Dysangelium have hacked themselves quite a reputation despite only having one long player – Thánatos Áskçsis if you need reminding – and a couple of demos before that. Perhaps proving that its worth bottling yourself up and waiting for the creative rush to burst forth, the five years since then seem to have done the band’s crackling reserves of energy no harm whatsoever. Still signed to that house of insanity World Terror Committee, Dysangelium’s writhing dissonance and venom spitting form of black metal could so much more easily have popped out of the French scene than their native Germany (bassist Cruor also plays in Endstille). This is classic occult black metal but with very little of the meandering lack of self editing that sometimes tarnishes such things. Quite the opposite. Death Leading is a blast that would sit nicely in any collection besides bands like VI, Merrimack and The Order of Apollyon (all, obviously, with links around the same Parisian black metal scene).

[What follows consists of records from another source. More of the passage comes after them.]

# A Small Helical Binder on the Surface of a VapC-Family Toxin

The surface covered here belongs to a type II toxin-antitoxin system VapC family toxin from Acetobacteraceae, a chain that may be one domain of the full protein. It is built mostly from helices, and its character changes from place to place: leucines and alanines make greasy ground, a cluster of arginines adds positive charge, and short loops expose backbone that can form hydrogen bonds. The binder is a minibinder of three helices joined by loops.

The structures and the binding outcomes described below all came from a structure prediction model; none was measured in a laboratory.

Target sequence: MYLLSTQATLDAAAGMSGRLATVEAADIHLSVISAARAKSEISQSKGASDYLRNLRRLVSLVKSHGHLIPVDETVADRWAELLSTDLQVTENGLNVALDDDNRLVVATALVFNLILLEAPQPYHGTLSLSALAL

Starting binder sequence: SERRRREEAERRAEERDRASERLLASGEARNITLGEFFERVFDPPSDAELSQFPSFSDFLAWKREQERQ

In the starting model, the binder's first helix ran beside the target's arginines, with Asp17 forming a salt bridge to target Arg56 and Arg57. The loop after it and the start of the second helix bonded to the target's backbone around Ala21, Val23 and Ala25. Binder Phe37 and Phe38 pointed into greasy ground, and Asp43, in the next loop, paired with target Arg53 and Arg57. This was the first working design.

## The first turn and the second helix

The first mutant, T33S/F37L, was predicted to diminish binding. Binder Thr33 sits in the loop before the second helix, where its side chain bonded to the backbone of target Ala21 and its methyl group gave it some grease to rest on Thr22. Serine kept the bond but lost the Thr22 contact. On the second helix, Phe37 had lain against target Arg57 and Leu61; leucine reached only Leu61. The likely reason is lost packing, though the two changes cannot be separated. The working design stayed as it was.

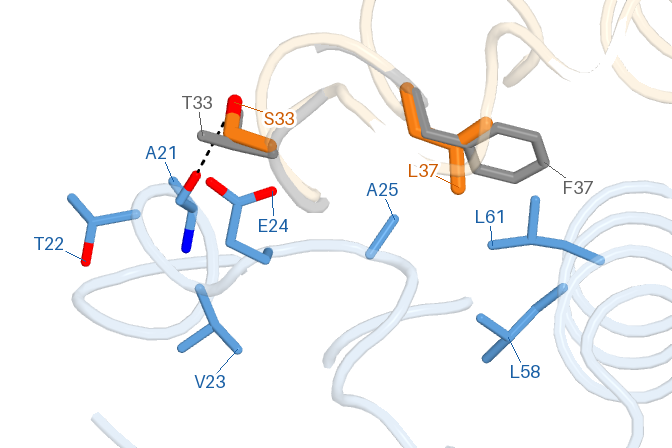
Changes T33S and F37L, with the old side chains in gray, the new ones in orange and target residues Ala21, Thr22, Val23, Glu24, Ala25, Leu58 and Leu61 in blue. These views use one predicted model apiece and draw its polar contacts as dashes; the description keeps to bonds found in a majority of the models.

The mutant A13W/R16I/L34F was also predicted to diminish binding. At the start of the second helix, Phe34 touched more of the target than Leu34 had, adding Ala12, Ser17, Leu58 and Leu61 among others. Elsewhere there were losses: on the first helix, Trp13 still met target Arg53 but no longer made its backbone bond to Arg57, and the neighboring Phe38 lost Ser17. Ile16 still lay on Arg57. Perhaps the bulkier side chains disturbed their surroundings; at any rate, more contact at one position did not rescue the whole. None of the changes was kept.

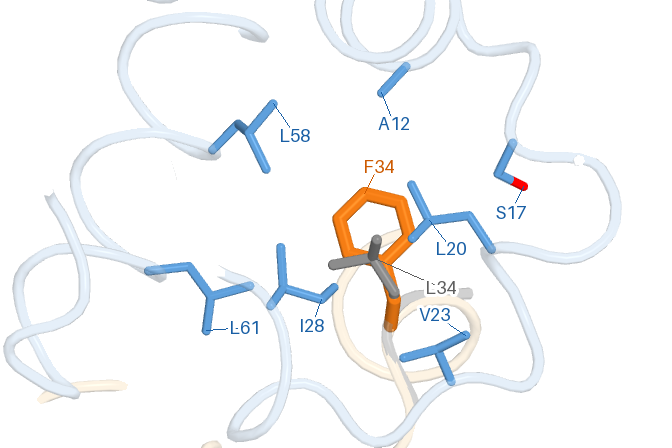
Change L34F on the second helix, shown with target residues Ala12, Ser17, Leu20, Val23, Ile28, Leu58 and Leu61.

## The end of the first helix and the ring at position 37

Whereas the first (and last) album has a more triumphant tone emanating from those soaring black metal riffs that nestled it nicely among other occult pretenders, Death Leading feels much more turbulent and chaotic, as if the band’s five years of simmering, and honing their live skills, has left them corrupted. After a thundering, epic (but probably rather unnecessary) orchestral intro, we instantly drop into an entirely different gear as the unsettling swell of first track Feted kicks in with its juddering bass line and Sektarist 0’s hoarsely hollered vocals tearing strips of flesh from your bones as we descend through the planes. Even after the first few bars you can tell this is a band that’s moved on significantly. Dissonant this may be but with a steel grip that never allows your attention to slide along those lurching melodies. Snapping snares punctuate the surging noise, all adding to the unfolding madness. Nods to the likes of Watain, Ascension and Blaze of Perdition abound. But it’s the driving nature of the band revitalised blackened sound seething attitude that sets this modern Dysangelium apart as much as the bombastic song structures and throbbing incantations that bounce out of The Great Work and Through Henbane Nebula (no, I have no idea either, but let’s just go with it).
When we reach penultimate track Venus Inverse, your either going to have been battered into mental submission and reaching for your copy of Piece of Mind for some light relief of fully immersed in the occult procession now unfolding. The vocals aren’t so much delivered as bawled with a revolutionary air. The pace is unforgiving. There’s subtlety in the winding corkscrew arrangements but if you were hoping for some extended Watain-style set piece theatrics from the final track, you would be sadly mistaken and failing to read the runes Dysangelium have laid before you. The album finale is more like a berserker rage that tenses, sinews bursting and teeth grinning and bared, with one final blackened adrenaline rush. Death Leading offers a glimpse behind the veil, a mighty and menacing slab of black metal delivered with an angry scream and well wrought tension that might just shake you violently wake you from your life-long mortal slumber.